The words poured onto the page as I wrote our story for the world to see. Two years later, I held our story; my story in the form of a book; a book that holds the very deepest parts of my family's story. It holds the very deepest and vulnerable parts of my identity as the daughter of a woman who lives daily with a mental illness. For so long, that story stayed locked in the depths of my heart. Yet that story; my own story of brokenness is what makes me who I am as a beloved child of God.
And when I look at the world around me, I cannot help but see so much brokenness; so many shattered dreams and hopes. I watch as the fathers in Aleppo cry out for safety for their children. Like Rachel, I weep for these dear beloved souls. I catch my breathe for just a moment and ask for the Lord's kingdom to come; for Christ to rend the heavens and come NOW. Aleppo is shattered and broken. What are we willing to risk for these dear beloved children of God? Does their freedom and safety mean anything to us OR would we much rather stay in our own comfort zones? I pray that we come together as our own comfort zones are shattered and broken.

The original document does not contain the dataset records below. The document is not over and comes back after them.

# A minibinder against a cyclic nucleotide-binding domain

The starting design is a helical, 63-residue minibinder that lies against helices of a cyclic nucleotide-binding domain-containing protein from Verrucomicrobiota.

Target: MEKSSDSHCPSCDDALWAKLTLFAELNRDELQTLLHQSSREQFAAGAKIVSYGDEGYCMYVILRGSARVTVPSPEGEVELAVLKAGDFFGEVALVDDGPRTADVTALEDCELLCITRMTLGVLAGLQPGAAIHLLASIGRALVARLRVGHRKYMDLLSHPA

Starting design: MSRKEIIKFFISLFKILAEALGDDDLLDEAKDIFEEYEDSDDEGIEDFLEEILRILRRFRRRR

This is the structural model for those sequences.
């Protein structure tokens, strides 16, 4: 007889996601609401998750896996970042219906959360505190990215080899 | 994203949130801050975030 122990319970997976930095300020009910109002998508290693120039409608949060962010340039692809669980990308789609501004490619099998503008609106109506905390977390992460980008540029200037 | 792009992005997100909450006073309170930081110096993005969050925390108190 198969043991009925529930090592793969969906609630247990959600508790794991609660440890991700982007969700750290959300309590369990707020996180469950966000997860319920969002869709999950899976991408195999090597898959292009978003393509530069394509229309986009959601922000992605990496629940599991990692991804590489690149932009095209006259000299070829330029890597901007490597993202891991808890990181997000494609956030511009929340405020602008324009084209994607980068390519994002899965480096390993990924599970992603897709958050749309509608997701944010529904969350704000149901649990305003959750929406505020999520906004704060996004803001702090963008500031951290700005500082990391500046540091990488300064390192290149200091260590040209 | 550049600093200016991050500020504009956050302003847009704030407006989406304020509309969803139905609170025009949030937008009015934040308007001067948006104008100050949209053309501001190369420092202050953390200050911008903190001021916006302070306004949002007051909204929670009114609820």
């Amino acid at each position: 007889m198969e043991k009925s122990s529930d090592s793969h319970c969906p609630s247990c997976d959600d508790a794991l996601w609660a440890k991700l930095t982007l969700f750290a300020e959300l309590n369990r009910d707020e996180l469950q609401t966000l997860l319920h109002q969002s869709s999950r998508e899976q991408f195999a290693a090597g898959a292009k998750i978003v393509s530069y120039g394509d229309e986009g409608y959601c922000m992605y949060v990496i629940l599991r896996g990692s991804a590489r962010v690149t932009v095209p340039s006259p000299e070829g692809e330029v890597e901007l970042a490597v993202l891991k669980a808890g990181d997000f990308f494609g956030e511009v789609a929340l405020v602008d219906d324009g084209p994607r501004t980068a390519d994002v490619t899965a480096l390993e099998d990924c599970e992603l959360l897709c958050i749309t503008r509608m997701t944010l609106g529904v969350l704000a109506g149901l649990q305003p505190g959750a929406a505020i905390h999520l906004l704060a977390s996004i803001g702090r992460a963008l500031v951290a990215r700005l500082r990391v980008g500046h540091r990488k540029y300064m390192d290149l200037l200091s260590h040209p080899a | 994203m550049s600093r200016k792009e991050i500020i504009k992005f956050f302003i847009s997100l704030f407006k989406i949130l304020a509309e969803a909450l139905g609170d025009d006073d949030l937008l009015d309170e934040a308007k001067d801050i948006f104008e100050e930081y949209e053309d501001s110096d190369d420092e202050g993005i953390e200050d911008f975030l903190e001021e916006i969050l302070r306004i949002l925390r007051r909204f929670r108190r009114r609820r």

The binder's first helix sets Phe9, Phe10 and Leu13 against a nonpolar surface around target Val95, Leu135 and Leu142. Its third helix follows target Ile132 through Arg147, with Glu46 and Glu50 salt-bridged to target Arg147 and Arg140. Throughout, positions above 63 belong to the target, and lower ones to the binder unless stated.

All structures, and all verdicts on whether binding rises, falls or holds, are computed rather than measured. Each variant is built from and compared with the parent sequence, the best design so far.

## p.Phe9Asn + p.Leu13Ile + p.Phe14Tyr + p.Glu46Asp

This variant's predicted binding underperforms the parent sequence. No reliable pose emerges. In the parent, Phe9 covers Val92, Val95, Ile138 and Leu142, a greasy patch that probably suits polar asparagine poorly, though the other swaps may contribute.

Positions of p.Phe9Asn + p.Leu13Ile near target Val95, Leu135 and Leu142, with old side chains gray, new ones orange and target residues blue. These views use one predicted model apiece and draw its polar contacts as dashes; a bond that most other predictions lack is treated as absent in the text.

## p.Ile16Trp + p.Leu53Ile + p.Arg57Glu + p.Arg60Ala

I watch this world and all I can think is. Our world is fractured. Our world is broken. Our world is shattered. What are willing to risk to bring it back to wholeness? I am reminded of the Japanese art form "kintsugi" where they take gold laquer and laquer the cracks. The cracks remind us of the pieces brokenness and helps to shine the light through it.
Without my own story, I wouldn't be who I am. I wouldn't be Tara; Beloved, Broken, Blessed Child of God. Without your stories, you wouldn't be who you are either. In the midst of our own shattered dreams and hopes, we are all beloved, broken, and blessed children of God who are ALL called to be loved in this broken world.
Are we willing to look at each other's cracks in the midst of our own brokenness? Are we willing to understand how we are all broken? Are we willing to let ourselves proclaim God's love and grace in this broken world? Are we willing to be on Jesus' right and left side as he hangs on the cross?
"Suddenly they shouted, 'What have you to do with us, Son of God? Have you come here to torment us before the time?'"--Matthew 8:29
In the midst of my own family's journey with mental illness, there are times I cried out to God; cried out from the deepest parts of me; with the most visceral words I could utter to speak. There were times I wondered if God was trying to make me stronger; trying to teach me something. All I know now is my own brokenness; my own shattered hopes and dreams remind me that God promises to come again; to come down and rend the heavens. And so in the midst of this very shattered broken world, I find myself clinging so tightly to that promise!
Will the Lord come soon to rend the heavens OR will it be too late?
Will this world continually be a place of deep brokenness and shattered dreams and hopes?
Will we seek to shatter the walls that divide us?